BetaNews has a request in with Toshiba for full sales numbers, but the company thus far has not provided specific figures.

It All Comes Down to Price

Over the weekend, BetaNews talked to several new-to-HD disc consumers and there was almost a universal reaction that price was the primary factor behind the purchases. Buying an HD DVD player, however, did not necessarily mean the door was shut to Blu-ray.

"I was waiting on the price to come down on the hardware to where i thought the return on investment was there, because I know lots of money will be spent on software once I had a player," Mike Taylor of Park City, Utah told BetaNews.

The story was the same from David Balfoort of Syracuse and David Lazerson of Cape Coral, Florida. While Lazerson remains open to Blu-ray if the price drops below $250, Balfoort says he'd only consider the opposite format if it "wins the war."
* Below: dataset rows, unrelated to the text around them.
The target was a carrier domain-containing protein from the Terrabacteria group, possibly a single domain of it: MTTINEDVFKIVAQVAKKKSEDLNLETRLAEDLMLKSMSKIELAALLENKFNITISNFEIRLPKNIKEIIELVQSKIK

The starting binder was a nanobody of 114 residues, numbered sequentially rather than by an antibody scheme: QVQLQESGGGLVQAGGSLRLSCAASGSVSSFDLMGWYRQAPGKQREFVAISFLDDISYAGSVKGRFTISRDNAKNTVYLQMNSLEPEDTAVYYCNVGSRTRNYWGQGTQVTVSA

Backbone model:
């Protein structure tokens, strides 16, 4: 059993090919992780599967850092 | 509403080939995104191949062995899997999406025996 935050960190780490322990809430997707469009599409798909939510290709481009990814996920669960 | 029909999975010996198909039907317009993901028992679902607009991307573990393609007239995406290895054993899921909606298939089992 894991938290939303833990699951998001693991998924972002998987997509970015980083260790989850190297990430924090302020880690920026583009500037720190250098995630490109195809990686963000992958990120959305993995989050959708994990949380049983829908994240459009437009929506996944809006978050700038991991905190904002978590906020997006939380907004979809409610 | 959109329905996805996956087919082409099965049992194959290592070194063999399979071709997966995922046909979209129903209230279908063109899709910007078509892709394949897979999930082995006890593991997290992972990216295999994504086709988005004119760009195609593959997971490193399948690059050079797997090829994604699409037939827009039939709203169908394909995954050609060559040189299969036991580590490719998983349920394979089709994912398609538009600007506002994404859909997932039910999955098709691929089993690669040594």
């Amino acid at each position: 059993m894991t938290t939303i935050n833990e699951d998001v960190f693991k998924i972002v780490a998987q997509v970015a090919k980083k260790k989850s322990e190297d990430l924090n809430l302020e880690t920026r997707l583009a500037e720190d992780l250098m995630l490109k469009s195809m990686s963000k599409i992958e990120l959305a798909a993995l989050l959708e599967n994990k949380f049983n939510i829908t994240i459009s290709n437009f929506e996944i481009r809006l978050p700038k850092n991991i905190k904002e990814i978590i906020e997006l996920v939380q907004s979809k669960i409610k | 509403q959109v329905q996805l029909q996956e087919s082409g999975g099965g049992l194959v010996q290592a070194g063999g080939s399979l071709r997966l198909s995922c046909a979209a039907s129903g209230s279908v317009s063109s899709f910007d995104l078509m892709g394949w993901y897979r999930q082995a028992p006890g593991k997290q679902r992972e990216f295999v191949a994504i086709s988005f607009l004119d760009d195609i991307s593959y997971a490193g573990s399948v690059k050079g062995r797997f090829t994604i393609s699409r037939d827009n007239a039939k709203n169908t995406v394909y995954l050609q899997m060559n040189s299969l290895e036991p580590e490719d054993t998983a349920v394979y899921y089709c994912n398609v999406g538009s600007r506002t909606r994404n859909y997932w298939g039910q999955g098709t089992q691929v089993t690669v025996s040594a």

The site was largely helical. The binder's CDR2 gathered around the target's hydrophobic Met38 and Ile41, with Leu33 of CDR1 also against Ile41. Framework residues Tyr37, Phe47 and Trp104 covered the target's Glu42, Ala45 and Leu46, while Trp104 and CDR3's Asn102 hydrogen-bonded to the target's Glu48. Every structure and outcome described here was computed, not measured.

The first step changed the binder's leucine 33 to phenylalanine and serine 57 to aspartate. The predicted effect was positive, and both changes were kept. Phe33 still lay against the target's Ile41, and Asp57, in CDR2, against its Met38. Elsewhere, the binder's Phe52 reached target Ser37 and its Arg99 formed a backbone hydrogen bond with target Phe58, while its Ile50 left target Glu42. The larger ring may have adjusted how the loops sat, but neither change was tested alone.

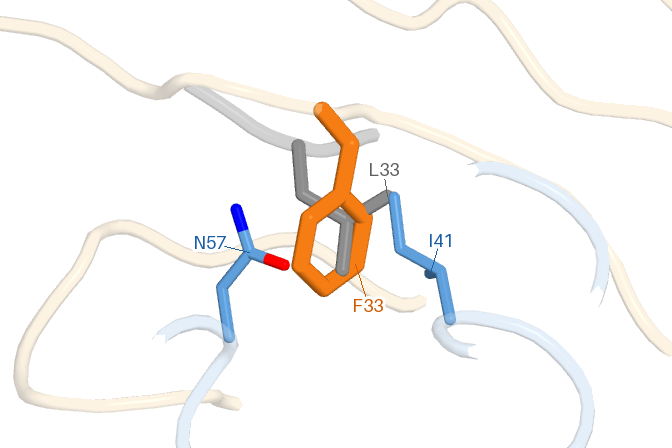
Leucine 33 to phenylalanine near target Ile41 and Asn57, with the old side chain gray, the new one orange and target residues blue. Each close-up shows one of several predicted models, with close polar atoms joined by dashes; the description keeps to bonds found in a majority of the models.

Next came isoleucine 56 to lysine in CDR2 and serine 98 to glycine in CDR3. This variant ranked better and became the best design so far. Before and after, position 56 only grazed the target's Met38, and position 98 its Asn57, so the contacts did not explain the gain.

Another interesting finding of the interviews was that no one felt worried about their purchase, despite the future of high-definition discs remaining up in the air. "I'm not nervous at all about the purchase," Lazerson said, pointing to the upconversion feature of the player, which he noted alone makes it worth the $98 purchase price.

Balfoort, who already had a extensive home theater, said that an HD movie player was the last piece of the puzzle. "I generally purchase a DVD player every 12-18 months so there was no nervousness involved," he told BetaNews.

Blu-ray's Dilemma

Through these interviews, it seems clear that Sony's recent offerings of a small price cut this holiday may not be enough to counter what could be increasing momentum for HD DVD. With so many new players now in consumers' hands, it can only be expected that disc sales will increase as well.

Multiple studies show that the PlayStation 3 alone will not be enough to keep the Blu-ray format afloat. Six out of ten users aren't even aware that the device can play Blu-ray movies, and out of the remaining four, only two had actually used the player in the past month to play a disc, according to NPD Group.

In addition, a rising number of HD DVD owners will make it hard for Sony to make the case to both retailers and studios to support its format exclusively. Consumer demand will keep HD DVD on the radar of the studios who currently support it, and will give the format leverage to lure new studios in.

It is not out of the question that this past weekend's moves by Wal-Mart have in the very least extended the format war much longer than many Blu-ray supporters would have imagined, and very well could have provided the needed momentum toward a successful conclusion for those in HD DVD's camp.

"Wal-Mart doesn't have these sales for no reason, there's always a business aspect," an employee told BetaNews on Friday while customers waited in line to snap up a $99 HD DVD player. "You can fully expect that this will be the price next year; they are always ahead of the curve on that."

From Friday's action, it looks like the nation's leading retailer wants to play kingmaker. And from the results we're seeing today, it just may have.